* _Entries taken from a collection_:
....................

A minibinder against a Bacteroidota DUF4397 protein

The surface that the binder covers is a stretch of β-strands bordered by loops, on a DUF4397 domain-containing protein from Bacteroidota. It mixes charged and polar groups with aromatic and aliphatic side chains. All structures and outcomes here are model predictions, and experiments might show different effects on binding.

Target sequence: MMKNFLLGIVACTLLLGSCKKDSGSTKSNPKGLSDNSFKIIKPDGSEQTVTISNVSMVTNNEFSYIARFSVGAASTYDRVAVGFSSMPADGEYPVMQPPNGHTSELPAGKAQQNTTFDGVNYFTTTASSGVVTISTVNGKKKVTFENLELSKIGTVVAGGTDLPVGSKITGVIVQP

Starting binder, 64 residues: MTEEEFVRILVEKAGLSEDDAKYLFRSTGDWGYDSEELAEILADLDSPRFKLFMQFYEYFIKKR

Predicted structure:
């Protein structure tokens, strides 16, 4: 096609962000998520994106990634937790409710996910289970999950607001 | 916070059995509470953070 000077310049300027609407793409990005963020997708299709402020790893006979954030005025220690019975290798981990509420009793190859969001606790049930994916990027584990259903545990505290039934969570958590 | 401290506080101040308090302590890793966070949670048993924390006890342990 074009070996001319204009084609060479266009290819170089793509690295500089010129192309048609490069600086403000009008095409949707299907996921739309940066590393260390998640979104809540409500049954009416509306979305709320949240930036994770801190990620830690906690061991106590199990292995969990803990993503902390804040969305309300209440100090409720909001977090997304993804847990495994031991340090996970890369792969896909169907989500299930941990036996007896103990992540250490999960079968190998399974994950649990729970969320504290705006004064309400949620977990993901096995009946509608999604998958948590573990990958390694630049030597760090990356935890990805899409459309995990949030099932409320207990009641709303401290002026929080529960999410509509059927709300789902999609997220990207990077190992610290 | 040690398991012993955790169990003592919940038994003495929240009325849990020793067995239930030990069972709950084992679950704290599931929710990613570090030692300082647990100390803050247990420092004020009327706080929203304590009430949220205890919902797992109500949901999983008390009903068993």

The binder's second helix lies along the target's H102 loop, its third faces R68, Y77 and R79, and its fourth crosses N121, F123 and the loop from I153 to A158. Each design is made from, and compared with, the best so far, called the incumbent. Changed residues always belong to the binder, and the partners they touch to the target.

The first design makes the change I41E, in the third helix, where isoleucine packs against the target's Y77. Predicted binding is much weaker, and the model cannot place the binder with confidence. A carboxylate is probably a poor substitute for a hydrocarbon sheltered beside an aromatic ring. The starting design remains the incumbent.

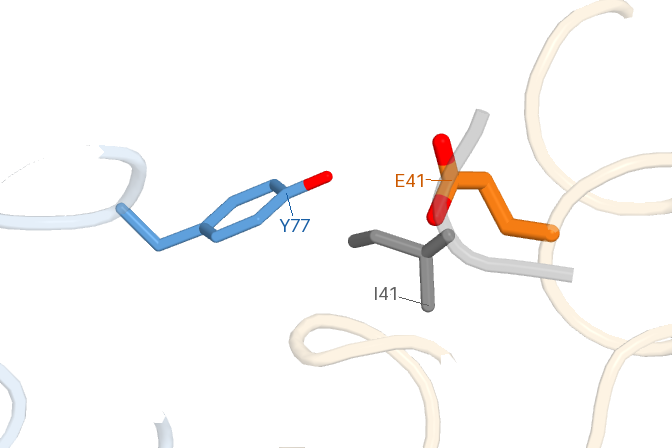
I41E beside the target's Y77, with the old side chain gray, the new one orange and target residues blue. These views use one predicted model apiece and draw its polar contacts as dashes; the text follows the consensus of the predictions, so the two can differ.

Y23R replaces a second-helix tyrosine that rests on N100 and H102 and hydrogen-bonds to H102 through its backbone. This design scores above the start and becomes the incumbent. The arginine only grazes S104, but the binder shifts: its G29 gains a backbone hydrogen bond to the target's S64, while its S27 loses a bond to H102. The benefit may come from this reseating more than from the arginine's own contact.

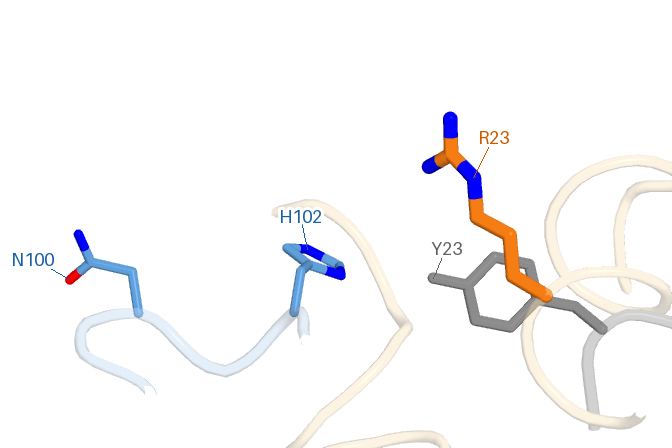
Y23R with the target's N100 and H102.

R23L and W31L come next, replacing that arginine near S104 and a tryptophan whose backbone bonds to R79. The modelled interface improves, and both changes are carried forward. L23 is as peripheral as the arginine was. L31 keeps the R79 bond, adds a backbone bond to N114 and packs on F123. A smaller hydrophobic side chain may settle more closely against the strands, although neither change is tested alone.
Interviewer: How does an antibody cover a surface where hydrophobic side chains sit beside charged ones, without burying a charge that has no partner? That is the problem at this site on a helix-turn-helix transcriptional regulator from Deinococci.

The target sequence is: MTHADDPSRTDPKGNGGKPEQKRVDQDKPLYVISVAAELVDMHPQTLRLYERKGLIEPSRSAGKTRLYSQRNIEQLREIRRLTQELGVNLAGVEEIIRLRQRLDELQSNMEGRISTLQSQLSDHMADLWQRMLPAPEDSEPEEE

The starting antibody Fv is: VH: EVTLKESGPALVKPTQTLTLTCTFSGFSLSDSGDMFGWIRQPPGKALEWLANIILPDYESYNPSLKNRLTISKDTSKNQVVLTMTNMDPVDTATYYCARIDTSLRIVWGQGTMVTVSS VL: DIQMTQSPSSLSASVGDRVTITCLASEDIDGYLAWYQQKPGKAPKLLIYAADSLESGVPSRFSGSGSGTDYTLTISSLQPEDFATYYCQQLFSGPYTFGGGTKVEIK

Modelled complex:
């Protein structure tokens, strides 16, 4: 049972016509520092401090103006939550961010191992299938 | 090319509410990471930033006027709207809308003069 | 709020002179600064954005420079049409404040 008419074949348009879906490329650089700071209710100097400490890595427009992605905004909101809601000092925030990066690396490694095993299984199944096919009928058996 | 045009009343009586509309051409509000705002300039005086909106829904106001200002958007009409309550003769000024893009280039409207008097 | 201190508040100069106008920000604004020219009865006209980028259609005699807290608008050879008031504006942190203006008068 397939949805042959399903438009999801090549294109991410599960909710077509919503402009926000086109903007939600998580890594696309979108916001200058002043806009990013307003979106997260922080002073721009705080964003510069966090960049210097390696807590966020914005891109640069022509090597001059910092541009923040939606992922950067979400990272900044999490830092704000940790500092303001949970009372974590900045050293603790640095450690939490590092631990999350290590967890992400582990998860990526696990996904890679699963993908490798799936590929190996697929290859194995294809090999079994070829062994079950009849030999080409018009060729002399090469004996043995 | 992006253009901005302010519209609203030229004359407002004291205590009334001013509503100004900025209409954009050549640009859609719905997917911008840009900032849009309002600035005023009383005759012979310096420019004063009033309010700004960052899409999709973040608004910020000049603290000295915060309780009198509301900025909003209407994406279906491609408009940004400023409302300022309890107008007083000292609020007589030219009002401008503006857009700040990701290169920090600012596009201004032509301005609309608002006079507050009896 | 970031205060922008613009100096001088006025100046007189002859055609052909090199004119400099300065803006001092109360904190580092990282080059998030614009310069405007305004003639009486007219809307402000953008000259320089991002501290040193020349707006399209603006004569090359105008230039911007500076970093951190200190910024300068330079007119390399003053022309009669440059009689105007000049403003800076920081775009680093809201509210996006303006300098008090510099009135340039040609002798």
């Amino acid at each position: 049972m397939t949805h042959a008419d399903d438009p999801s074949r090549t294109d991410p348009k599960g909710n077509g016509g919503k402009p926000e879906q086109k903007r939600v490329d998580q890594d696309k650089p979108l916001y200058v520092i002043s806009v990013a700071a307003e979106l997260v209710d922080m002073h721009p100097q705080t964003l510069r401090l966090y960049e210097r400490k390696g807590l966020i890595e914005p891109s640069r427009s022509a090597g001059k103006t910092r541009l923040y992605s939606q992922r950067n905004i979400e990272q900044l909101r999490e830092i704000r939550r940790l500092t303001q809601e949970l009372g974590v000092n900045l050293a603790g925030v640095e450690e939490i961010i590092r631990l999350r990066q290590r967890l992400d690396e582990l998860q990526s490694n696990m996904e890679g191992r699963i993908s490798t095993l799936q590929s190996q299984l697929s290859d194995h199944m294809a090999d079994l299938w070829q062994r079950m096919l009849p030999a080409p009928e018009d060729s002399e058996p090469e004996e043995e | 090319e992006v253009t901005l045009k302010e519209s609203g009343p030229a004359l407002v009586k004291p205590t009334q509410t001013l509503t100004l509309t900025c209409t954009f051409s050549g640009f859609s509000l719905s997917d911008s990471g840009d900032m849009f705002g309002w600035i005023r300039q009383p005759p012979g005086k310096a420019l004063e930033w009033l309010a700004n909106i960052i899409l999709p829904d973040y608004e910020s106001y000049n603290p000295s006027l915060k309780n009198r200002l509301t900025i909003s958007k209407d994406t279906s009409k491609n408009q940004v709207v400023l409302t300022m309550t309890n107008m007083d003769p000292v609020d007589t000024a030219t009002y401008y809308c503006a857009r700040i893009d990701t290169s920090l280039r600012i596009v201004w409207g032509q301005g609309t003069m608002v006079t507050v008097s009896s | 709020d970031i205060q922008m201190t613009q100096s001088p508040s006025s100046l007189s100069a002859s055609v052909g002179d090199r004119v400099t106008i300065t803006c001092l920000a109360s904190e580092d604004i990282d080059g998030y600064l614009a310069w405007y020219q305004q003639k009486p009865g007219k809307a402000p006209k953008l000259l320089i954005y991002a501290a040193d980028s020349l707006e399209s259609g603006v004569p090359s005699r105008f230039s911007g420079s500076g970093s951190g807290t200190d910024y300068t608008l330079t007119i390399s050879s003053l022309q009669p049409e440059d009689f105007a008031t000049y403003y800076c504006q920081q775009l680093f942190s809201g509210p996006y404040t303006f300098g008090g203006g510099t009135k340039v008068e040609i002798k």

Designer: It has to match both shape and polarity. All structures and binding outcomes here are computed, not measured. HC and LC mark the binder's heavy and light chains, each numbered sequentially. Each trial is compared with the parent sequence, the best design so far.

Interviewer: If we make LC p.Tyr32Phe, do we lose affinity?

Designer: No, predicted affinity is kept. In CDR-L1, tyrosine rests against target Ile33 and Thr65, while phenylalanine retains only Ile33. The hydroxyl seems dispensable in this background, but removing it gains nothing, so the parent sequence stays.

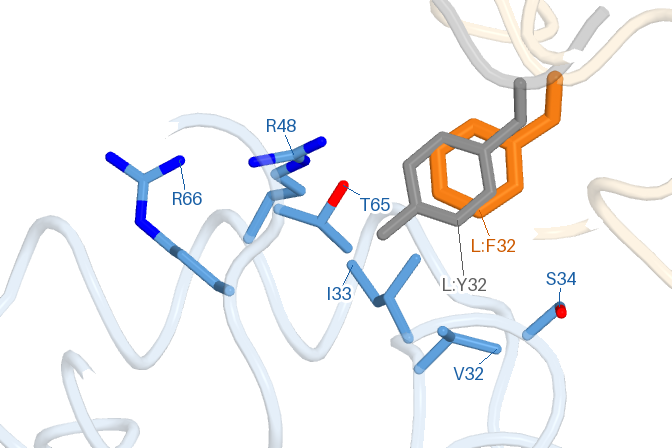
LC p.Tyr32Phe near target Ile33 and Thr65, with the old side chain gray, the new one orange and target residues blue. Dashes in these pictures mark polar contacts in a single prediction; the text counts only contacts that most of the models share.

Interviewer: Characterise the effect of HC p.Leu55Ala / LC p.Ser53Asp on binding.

....................

* _Exercise_: Which lines hold the string "predictions"? Copy all of them from the data above.

* _Reply_:
The surface that the binder covers is a stretch of β-strands bordered by loops, on a DUF4397 domain-containing protein from Bacteroidota. It mixes charged and polar groups with aromatic and aliphatic side chains. All structures and outcomes here are model predictions, and experiments might show different effects on binding.
I41E beside the target's Y77, with the old side chain gray, the new one orange and target residues blue. These views use one predicted model apiece and draw its polar contacts as dashes; the text follows the consensus of the predictions, so the two can differ.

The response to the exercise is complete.